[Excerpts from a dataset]

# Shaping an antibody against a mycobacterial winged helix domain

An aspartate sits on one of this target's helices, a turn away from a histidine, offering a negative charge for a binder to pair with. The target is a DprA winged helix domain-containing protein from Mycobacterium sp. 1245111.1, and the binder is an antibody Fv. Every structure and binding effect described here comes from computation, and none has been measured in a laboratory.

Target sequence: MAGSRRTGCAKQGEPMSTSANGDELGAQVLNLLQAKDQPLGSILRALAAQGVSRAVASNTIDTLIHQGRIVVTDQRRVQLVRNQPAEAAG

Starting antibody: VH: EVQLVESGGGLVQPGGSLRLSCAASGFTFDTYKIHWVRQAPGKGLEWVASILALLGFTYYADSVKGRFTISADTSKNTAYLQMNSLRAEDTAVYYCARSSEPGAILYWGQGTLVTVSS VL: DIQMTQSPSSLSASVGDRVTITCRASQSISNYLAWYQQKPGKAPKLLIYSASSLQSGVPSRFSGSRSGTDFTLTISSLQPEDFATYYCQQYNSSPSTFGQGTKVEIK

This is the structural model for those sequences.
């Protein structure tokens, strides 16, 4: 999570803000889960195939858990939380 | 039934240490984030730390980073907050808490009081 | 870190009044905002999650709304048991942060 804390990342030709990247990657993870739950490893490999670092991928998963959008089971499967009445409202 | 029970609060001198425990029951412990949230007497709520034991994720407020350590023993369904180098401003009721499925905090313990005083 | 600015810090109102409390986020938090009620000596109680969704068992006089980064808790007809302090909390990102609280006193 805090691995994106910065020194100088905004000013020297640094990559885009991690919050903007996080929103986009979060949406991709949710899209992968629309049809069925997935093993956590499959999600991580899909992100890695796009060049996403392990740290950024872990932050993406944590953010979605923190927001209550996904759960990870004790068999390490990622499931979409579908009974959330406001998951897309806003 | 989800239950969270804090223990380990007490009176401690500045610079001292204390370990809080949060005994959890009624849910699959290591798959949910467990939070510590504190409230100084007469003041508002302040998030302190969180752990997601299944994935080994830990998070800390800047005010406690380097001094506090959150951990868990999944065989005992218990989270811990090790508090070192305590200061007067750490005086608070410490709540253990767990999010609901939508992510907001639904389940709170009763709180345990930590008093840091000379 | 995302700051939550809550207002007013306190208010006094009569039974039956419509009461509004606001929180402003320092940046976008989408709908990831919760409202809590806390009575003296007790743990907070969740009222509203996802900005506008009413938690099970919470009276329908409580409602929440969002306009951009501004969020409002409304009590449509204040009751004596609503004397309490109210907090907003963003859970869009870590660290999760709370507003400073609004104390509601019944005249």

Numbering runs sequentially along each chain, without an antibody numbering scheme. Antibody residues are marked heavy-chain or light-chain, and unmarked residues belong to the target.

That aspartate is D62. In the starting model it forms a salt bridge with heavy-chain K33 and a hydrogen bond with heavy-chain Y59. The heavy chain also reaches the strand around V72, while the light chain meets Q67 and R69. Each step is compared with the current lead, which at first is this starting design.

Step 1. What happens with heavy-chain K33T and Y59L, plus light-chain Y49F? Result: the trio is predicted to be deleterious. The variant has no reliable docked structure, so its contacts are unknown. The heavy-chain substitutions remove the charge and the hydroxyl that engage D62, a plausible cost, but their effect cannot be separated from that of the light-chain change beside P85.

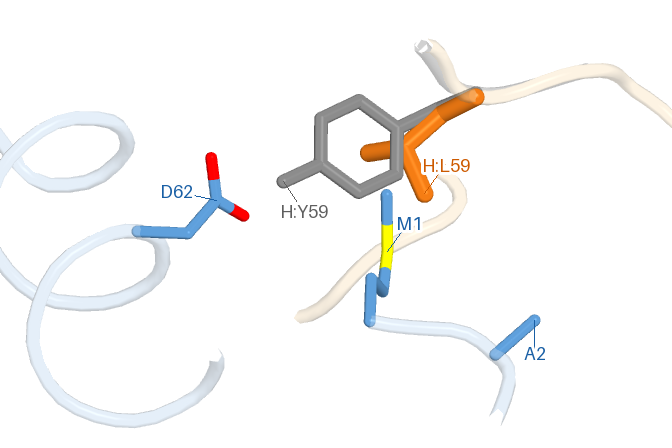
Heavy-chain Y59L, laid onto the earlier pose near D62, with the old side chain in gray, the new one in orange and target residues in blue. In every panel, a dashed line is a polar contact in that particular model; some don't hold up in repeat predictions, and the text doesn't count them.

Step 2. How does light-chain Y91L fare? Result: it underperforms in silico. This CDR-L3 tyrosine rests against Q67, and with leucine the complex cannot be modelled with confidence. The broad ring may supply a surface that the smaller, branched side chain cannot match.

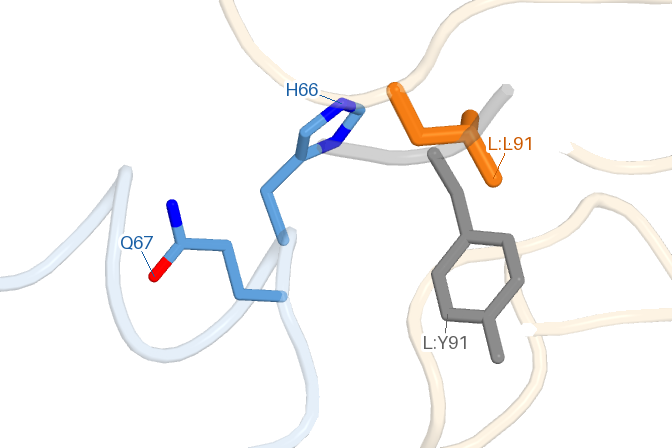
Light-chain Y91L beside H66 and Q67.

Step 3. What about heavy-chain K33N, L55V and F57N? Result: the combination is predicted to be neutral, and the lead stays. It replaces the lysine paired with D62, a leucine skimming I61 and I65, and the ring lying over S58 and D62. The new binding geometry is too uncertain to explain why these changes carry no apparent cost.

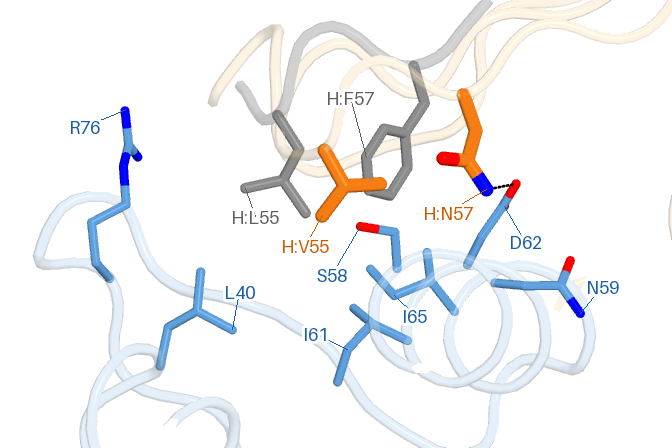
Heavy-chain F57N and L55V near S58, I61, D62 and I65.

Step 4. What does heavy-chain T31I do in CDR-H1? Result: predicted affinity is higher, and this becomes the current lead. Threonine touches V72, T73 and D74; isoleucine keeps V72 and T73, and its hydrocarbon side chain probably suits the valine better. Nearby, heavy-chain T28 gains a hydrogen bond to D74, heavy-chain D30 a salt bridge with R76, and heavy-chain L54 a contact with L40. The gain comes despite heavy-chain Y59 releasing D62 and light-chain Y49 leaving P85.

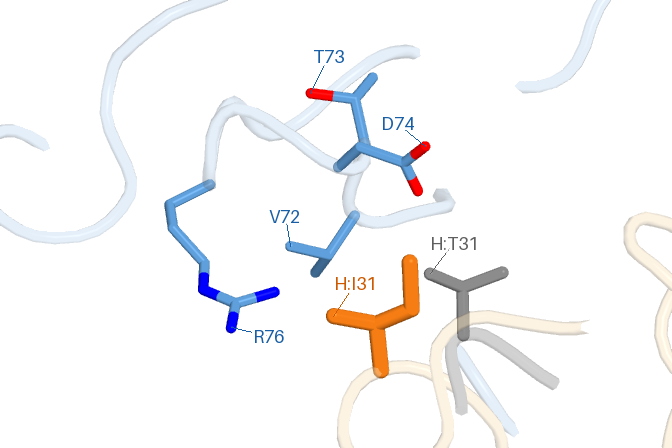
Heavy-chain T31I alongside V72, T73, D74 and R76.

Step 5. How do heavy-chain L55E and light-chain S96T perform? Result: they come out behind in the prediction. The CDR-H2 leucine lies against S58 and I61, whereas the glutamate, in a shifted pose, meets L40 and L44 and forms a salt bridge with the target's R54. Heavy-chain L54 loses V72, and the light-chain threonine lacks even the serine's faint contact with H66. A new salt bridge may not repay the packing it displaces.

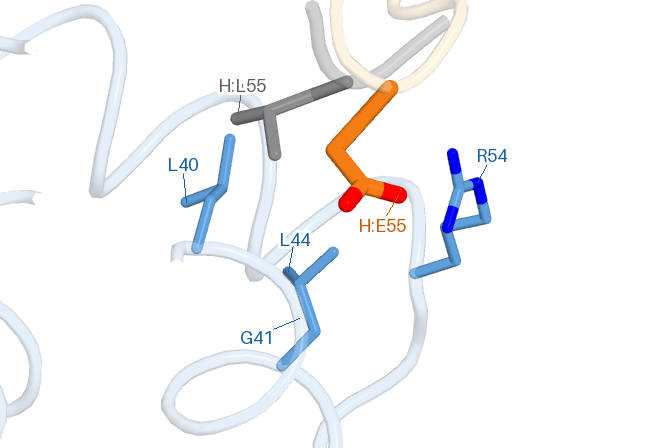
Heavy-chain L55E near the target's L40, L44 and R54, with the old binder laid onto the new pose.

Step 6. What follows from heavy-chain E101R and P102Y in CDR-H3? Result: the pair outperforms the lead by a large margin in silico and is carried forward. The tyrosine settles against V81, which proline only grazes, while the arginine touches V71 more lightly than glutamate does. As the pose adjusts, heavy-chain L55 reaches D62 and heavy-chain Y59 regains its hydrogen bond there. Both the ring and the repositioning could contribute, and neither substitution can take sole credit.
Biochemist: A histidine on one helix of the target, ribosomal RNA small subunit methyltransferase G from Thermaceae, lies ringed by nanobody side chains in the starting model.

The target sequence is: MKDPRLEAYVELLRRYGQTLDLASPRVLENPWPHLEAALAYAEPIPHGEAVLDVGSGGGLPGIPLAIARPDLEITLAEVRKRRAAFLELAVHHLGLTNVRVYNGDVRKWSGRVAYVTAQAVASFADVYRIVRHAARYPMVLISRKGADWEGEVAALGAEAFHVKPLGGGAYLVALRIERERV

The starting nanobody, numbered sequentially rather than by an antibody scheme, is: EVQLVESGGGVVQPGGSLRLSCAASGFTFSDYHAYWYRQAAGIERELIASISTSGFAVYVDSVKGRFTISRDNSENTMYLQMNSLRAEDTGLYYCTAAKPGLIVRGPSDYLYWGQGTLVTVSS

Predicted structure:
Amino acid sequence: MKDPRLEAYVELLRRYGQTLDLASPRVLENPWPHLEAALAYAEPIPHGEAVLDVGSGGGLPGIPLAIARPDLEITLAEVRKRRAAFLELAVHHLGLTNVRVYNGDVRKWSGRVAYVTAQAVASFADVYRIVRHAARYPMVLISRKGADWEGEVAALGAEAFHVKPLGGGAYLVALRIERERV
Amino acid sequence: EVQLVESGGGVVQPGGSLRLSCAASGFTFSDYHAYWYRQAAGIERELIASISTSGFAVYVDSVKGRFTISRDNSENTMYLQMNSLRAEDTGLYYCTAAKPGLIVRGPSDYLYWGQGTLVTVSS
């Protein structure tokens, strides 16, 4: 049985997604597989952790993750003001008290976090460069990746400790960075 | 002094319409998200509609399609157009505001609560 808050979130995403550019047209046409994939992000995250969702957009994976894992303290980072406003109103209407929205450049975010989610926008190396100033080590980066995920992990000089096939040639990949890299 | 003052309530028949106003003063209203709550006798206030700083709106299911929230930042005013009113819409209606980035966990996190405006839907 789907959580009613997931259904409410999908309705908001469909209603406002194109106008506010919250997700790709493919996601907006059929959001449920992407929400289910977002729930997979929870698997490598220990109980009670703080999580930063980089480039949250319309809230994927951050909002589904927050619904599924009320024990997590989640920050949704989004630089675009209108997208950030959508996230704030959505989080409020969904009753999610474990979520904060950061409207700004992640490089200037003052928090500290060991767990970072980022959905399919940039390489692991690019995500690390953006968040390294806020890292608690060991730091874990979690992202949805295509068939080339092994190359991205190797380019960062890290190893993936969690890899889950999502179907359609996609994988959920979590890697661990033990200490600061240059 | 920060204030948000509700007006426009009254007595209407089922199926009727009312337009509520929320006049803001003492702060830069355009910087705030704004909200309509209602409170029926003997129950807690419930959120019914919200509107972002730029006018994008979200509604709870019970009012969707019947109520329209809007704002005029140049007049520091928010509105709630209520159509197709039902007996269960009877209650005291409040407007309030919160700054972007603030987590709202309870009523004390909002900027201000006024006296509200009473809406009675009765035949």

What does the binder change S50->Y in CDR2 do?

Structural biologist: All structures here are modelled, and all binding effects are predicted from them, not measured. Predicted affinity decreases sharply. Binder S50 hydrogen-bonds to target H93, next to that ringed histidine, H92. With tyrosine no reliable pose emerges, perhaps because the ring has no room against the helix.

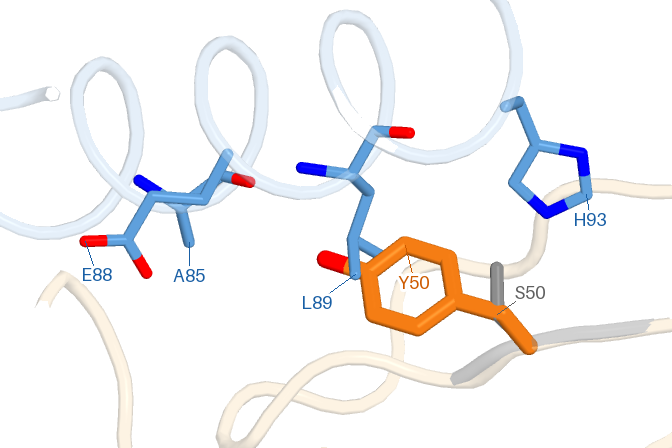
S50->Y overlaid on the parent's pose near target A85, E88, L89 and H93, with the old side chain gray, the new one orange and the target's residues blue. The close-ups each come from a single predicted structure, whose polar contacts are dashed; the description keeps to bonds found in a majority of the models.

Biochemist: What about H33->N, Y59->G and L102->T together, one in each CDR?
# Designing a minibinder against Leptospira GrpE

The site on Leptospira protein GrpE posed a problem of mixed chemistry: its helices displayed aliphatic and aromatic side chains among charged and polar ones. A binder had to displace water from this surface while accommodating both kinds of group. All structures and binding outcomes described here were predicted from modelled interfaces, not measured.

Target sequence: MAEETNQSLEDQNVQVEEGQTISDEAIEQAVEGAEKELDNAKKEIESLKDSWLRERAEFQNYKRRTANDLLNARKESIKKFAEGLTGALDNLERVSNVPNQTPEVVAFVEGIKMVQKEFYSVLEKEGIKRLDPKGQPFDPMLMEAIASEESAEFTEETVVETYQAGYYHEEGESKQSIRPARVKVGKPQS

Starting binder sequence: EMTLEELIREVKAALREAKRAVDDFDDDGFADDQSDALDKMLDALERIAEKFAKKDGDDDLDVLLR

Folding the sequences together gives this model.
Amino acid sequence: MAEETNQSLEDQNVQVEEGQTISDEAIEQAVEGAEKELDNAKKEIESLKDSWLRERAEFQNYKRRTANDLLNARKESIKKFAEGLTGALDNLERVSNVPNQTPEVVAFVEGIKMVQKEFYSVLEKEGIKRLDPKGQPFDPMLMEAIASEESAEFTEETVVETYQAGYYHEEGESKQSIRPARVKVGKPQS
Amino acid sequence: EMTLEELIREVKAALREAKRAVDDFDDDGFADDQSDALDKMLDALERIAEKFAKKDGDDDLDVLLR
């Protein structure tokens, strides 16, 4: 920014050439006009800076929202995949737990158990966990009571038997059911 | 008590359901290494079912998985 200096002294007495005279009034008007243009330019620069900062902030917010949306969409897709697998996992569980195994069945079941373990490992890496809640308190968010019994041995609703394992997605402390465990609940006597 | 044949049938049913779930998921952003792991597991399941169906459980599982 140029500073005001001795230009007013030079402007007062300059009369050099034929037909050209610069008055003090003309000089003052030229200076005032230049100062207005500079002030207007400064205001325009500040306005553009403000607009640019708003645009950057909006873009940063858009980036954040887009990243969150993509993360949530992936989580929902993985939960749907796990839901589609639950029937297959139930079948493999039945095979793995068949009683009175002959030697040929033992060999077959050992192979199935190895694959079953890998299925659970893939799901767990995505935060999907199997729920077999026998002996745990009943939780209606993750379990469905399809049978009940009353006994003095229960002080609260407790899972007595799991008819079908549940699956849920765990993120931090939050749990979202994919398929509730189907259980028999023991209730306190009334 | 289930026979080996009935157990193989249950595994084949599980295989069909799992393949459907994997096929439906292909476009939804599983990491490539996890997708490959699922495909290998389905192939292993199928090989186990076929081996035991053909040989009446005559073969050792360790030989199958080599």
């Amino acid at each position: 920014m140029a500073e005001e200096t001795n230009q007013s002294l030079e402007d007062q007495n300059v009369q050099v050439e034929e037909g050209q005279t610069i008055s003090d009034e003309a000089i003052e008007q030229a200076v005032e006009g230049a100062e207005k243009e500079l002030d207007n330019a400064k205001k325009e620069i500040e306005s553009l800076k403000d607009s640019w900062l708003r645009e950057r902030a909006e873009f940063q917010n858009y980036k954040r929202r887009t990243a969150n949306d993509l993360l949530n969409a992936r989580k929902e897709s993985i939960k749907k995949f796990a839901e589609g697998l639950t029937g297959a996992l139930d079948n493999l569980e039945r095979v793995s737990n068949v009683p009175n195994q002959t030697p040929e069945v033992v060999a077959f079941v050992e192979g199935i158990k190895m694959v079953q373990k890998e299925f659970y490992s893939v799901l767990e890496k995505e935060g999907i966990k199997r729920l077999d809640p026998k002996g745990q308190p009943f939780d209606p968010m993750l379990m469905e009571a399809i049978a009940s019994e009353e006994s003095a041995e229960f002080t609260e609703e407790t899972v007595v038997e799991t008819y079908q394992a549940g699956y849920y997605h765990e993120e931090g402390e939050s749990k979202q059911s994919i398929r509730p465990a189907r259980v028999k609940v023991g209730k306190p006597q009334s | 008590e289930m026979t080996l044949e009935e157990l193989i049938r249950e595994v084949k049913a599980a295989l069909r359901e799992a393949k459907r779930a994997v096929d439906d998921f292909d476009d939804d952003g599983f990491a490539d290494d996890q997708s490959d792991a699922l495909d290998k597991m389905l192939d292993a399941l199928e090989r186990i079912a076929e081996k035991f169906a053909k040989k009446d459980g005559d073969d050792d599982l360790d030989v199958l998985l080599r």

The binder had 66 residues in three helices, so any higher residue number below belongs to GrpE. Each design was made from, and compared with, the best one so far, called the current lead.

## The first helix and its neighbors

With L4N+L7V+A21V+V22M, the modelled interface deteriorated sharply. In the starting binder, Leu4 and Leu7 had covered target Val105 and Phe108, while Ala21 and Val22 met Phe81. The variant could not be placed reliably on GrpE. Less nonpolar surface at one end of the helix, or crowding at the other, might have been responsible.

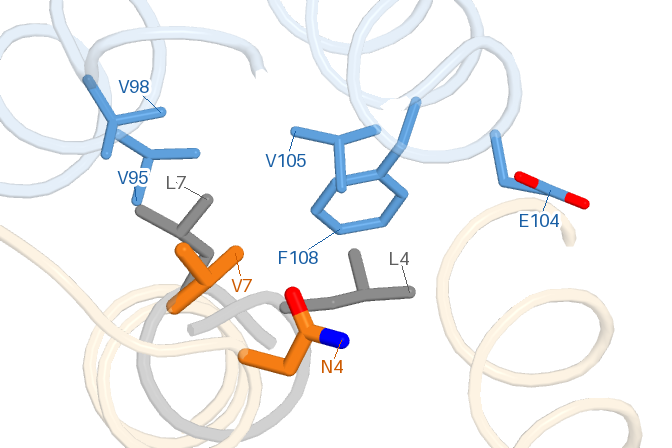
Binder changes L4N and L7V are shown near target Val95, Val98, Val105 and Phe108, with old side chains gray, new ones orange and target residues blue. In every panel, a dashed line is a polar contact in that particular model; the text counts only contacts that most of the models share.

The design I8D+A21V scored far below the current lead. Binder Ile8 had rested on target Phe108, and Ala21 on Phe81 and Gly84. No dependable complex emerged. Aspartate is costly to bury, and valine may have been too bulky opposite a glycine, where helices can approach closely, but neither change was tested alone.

*PROBLEM*:
Tally the lines in the records above that hold the word "lies", and give only that number.

*WRITTEN RESPONSE*:
2